At Amazon, workers are encouraged to tear apart one another’s ideas in meetings, toil long and late (emails arrive past midnight, followed by text messages asking why they were not answered), and held to standards that the company boasts are “unreasonably high.” The internal phone directory instructs colleagues on how to send secret feedback to one another’s bosses. Employees say it is frequently used to sabotage others. (The tool offers sample texts, including this: “I felt concerned about his inflexibility and openly complaining about minor tasks.”)Many of the newcomers filing in on Mondays may not be there in a few years. The company’s winners dream up innovations that they roll out to a quarter-billion customers and accrue small fortunes in soaring stock. Losers leave or are fired in annual cullings of the staff — “purposeful Darwinism,” one former Amazon human resources director said. Some workers who suffered from cancer, miscarriages and other personal crises said they had been evaluated unfairly or edged out rather than given time to recover.Even as the company tests delivery by drone and ways to restock toilet paper at the push of a bathroom button, it is conducting a little-known experiment in how far it can push white-collar workers, redrawing the boundaries of what is acceptable. The company, founded and still run by Jeff Bezos, rejects many of the popular management bromides that other corporations at least pay lip service to and has instead designed what many workers call an intricate machine propelling them to achieve Mr. Bezos’ ever-expanding ambitions.“This is a company that strives to do really big, innovative, groundbreaking things, and those things aren’t easy,” said Susan Harker, Amazon’s top recruiter. “When you’re shooting for the moon, the nature of the work is really challenging. For some people it doesn’t work.”

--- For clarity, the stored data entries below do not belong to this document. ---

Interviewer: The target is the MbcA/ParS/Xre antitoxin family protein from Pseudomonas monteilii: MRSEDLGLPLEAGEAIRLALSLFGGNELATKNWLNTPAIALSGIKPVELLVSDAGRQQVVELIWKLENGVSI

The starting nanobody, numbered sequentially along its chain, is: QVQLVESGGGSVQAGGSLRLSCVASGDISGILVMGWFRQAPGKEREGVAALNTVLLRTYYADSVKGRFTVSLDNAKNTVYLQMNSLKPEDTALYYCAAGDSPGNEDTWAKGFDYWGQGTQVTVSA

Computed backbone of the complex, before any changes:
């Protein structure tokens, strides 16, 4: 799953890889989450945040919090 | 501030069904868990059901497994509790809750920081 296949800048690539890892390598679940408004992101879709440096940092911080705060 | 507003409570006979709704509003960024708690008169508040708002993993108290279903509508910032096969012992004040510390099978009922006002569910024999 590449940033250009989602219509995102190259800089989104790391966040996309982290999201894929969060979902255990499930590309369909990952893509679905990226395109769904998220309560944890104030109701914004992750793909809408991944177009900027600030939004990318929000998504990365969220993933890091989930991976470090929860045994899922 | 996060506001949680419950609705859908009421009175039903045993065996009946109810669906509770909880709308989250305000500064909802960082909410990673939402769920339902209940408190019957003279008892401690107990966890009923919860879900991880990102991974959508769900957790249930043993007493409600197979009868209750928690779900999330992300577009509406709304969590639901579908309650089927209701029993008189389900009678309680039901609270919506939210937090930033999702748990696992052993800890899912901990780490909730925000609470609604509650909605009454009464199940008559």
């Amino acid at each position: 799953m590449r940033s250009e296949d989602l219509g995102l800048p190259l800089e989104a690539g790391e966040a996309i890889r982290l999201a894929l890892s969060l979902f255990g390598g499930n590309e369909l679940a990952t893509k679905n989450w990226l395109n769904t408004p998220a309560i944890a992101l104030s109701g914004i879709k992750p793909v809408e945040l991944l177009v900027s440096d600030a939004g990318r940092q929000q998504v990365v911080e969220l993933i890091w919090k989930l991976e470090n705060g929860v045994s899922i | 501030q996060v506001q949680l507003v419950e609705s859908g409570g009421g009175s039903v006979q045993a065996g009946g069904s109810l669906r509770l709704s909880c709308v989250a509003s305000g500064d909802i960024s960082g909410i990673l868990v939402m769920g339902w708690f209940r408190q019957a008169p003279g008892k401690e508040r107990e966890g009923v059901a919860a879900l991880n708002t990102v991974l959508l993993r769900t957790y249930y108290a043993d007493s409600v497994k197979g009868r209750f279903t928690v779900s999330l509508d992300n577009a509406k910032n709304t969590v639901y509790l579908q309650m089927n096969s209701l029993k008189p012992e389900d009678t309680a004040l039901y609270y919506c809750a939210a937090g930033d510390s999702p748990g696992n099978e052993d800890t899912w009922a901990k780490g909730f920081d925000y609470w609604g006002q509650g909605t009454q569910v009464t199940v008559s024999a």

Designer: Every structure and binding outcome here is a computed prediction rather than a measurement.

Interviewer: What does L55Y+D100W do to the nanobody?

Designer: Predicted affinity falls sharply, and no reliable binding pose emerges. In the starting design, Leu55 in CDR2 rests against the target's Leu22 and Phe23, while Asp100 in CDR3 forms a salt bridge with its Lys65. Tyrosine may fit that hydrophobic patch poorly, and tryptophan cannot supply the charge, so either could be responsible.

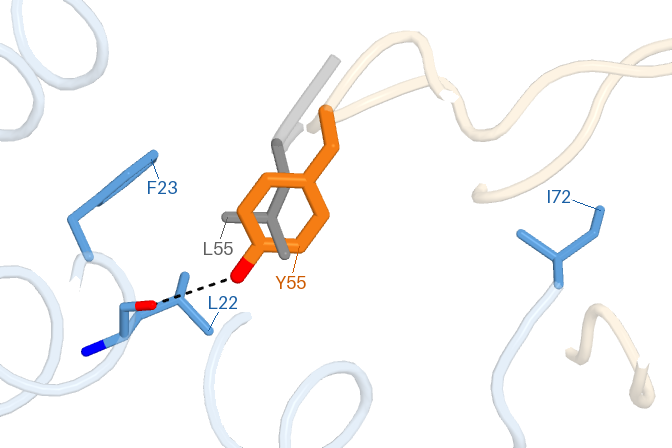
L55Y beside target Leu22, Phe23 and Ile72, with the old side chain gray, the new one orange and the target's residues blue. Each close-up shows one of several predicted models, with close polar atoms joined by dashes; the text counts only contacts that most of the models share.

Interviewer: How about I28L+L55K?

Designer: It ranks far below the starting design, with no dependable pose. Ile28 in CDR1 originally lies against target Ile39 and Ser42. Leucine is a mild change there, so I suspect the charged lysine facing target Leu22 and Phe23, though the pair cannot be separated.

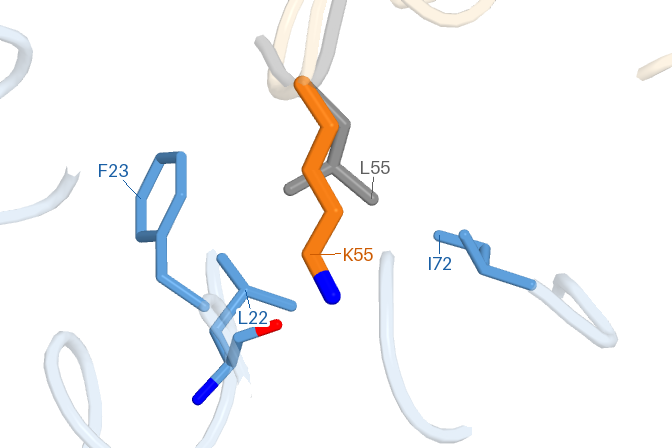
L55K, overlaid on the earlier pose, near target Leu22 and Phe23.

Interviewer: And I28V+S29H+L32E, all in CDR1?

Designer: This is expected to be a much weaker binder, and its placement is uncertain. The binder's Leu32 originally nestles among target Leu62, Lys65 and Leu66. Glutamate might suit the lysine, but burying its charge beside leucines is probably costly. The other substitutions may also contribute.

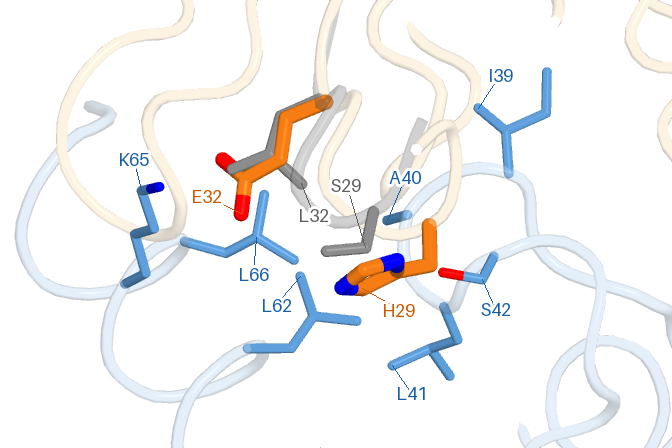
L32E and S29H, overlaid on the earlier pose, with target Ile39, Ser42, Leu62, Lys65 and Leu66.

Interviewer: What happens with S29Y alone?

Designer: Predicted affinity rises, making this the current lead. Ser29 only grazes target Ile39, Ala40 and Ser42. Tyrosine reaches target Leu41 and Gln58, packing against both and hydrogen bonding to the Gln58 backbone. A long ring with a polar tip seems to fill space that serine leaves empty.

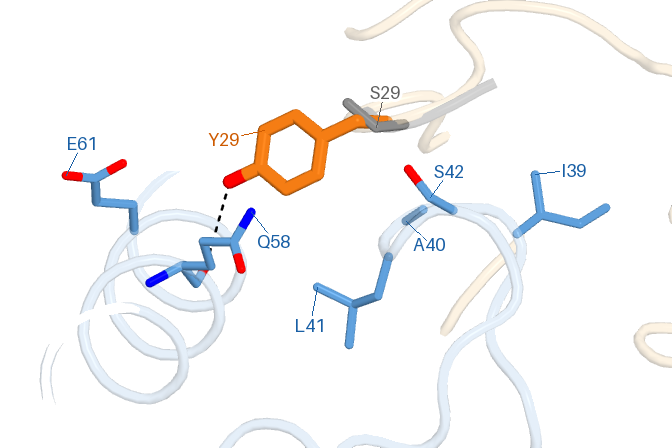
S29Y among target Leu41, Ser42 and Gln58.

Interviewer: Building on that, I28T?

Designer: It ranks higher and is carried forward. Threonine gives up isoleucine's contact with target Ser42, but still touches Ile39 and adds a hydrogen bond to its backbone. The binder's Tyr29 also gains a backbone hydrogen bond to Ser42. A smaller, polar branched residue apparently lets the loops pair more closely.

Gee, sounds like a wonderful place to work.
Perhaps they can pass out some Depends for the white collar workers, because God knows, there is NO TIME to go the bathroom when there is money to be made, businesses to be disrupted, innovation to be enjoyed, etc.
Sounds a lot like Success Academies, doesn't it?
And of course Dear Leader at Amazon, Jeff Bezos, is a supporter of education reformers like Success Academies.
Makes sense when you see the insanity of the company he created, the damage it does to its employees.
Comes out of the same mental, emotional and spiritual illness that Success Academies comes from.
Listen, if damaging your health, working 24/7 and never turning off the connection to work is what it takes to be a "success" in 21st Century America, then I'm happy to "fail".